- Exercise description
Lines that include the string "RelE" are the ones to copy from the entries below.

- Dataset records

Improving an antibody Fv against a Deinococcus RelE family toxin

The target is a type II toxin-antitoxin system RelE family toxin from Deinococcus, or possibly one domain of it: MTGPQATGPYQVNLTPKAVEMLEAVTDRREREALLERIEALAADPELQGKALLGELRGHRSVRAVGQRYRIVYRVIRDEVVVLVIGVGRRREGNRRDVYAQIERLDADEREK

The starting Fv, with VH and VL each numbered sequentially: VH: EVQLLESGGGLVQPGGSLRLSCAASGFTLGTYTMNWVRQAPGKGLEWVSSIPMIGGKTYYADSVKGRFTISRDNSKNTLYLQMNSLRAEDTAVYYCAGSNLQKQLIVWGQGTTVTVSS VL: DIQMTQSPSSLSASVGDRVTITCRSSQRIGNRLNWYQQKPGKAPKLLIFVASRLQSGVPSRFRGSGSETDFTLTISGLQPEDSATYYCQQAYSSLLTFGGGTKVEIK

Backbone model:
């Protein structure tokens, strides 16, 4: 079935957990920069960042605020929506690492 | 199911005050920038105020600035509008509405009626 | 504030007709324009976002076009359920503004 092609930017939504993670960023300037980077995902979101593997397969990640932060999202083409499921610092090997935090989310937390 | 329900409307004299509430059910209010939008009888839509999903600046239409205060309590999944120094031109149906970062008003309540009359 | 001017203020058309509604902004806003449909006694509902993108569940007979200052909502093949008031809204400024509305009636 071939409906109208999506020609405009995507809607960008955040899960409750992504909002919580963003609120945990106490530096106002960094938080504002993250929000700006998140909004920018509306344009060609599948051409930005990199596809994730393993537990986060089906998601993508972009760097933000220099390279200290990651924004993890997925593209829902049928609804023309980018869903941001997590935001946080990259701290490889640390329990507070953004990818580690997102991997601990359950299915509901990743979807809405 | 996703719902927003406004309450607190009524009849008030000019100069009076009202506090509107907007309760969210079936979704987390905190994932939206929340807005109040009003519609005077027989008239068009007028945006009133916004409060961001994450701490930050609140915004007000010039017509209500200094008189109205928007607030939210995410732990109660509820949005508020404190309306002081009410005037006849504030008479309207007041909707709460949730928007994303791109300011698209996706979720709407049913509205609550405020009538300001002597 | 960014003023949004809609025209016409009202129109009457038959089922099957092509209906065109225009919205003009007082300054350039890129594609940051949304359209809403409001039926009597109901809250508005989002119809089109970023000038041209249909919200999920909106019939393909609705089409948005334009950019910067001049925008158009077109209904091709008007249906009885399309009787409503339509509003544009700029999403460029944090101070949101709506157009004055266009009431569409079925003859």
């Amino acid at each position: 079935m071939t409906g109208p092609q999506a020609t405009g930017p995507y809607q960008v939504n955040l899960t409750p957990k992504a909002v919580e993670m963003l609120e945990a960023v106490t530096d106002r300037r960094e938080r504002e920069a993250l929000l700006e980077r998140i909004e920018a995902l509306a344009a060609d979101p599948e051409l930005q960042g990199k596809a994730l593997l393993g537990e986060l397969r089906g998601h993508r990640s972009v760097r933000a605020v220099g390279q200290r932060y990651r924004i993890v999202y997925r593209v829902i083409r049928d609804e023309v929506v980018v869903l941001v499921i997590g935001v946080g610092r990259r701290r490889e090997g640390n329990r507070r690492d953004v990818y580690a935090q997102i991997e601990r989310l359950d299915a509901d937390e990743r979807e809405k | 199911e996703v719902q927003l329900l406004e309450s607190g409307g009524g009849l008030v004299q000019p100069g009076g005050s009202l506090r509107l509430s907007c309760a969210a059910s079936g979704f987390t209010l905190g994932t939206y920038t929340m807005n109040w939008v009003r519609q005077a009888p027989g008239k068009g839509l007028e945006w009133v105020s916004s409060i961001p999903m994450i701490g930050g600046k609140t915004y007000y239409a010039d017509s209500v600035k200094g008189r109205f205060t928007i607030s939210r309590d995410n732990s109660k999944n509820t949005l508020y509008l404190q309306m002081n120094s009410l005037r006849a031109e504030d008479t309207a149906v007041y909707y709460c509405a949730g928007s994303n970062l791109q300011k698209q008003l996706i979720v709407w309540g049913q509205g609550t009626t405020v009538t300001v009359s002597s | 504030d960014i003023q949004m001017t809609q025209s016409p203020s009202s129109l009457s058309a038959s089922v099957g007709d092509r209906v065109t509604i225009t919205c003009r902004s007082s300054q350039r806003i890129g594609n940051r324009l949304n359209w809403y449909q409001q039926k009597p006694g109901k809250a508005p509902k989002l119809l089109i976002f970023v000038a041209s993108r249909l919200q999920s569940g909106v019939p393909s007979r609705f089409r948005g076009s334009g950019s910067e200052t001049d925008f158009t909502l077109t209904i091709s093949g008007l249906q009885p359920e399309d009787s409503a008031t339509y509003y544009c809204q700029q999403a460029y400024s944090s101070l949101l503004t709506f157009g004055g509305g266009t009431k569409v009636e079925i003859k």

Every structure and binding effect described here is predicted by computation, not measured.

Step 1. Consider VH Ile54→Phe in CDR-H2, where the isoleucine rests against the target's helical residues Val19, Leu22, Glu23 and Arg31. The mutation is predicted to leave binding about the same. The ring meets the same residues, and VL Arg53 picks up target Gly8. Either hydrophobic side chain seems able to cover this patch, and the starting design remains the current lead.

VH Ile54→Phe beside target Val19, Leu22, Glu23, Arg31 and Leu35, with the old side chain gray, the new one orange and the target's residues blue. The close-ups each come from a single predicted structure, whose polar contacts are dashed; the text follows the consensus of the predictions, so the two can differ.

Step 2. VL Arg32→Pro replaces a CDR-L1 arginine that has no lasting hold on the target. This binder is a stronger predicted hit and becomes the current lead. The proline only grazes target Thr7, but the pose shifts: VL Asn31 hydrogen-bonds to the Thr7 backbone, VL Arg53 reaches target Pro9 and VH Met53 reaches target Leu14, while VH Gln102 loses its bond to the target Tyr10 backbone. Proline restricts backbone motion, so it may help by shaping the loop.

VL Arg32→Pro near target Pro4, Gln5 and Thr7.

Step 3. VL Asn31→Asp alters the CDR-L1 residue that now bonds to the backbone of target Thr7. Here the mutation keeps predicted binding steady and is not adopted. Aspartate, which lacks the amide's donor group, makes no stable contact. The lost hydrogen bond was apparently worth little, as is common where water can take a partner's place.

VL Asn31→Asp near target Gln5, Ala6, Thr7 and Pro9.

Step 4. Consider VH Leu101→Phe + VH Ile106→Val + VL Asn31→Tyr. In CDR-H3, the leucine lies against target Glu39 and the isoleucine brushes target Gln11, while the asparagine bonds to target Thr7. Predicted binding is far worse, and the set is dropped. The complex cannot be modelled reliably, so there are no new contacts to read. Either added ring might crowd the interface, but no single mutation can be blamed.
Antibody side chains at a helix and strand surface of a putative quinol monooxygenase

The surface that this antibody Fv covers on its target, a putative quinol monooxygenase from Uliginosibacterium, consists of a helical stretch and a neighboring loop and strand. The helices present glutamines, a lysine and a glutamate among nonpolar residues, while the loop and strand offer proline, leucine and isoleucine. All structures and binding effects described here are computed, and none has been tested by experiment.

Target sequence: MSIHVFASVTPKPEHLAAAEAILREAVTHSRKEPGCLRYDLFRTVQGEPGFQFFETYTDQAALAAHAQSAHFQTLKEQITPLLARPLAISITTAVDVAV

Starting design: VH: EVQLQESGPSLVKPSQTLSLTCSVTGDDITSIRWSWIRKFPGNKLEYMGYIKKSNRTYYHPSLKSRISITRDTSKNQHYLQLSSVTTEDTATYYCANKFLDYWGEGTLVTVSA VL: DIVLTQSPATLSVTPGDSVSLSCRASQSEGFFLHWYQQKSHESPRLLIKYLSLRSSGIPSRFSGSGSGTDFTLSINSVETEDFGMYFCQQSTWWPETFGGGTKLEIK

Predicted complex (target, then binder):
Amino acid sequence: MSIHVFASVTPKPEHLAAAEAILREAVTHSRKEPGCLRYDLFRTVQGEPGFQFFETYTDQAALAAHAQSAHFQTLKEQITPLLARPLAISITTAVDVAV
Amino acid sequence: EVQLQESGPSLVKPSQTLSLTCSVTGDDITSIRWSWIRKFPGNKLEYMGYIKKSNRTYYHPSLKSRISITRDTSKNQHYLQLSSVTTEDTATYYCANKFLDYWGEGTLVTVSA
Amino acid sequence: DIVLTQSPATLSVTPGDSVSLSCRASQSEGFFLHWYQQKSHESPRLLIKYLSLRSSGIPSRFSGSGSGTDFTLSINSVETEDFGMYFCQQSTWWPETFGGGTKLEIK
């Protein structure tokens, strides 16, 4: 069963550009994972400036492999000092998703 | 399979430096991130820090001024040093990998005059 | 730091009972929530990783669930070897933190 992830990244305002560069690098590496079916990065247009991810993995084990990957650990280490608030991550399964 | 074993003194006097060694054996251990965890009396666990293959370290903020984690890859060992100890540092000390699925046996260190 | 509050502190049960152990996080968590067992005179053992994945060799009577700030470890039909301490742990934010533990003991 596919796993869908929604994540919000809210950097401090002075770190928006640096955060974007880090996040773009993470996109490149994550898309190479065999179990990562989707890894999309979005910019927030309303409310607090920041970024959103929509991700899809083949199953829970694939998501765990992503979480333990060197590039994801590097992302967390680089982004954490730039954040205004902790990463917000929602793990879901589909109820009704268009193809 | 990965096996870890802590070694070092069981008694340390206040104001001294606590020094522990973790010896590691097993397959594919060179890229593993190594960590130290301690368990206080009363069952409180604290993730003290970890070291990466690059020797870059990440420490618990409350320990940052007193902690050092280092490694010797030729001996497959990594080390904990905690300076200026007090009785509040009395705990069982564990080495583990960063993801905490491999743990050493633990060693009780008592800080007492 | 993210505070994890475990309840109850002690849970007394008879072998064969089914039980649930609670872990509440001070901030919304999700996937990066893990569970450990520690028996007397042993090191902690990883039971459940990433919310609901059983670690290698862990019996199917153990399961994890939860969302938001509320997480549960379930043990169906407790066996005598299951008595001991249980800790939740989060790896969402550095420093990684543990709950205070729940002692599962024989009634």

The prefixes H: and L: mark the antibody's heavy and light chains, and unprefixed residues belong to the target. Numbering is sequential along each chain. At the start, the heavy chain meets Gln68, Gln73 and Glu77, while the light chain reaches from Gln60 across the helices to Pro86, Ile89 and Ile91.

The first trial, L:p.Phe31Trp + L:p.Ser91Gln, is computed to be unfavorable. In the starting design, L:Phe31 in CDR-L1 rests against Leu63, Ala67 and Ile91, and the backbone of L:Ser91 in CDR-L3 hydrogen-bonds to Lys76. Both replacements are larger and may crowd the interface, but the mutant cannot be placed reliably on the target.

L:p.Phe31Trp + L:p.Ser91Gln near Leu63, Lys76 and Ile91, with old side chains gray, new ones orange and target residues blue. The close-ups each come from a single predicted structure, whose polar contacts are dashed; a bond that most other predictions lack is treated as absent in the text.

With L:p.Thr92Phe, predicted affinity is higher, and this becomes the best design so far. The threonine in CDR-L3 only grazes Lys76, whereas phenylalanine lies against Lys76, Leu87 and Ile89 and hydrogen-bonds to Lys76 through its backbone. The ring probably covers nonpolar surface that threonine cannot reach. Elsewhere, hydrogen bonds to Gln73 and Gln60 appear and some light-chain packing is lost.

- Reply to the task
Improving an antibody Fv against a Deinococcus RelE family toxin
The target is a type II toxin-antitoxin system RelE family toxin from Deinococcus, or possibly one domain of it: MTGPQATGPYQVNLTPKAVEMLEAVTDRREREALLERIEALAADPELQGKALLGELRGHRSVRAVGQRYRIVYRVIRDEVVVLVIGVGRRREGNRRDVYAQIERLDADEREK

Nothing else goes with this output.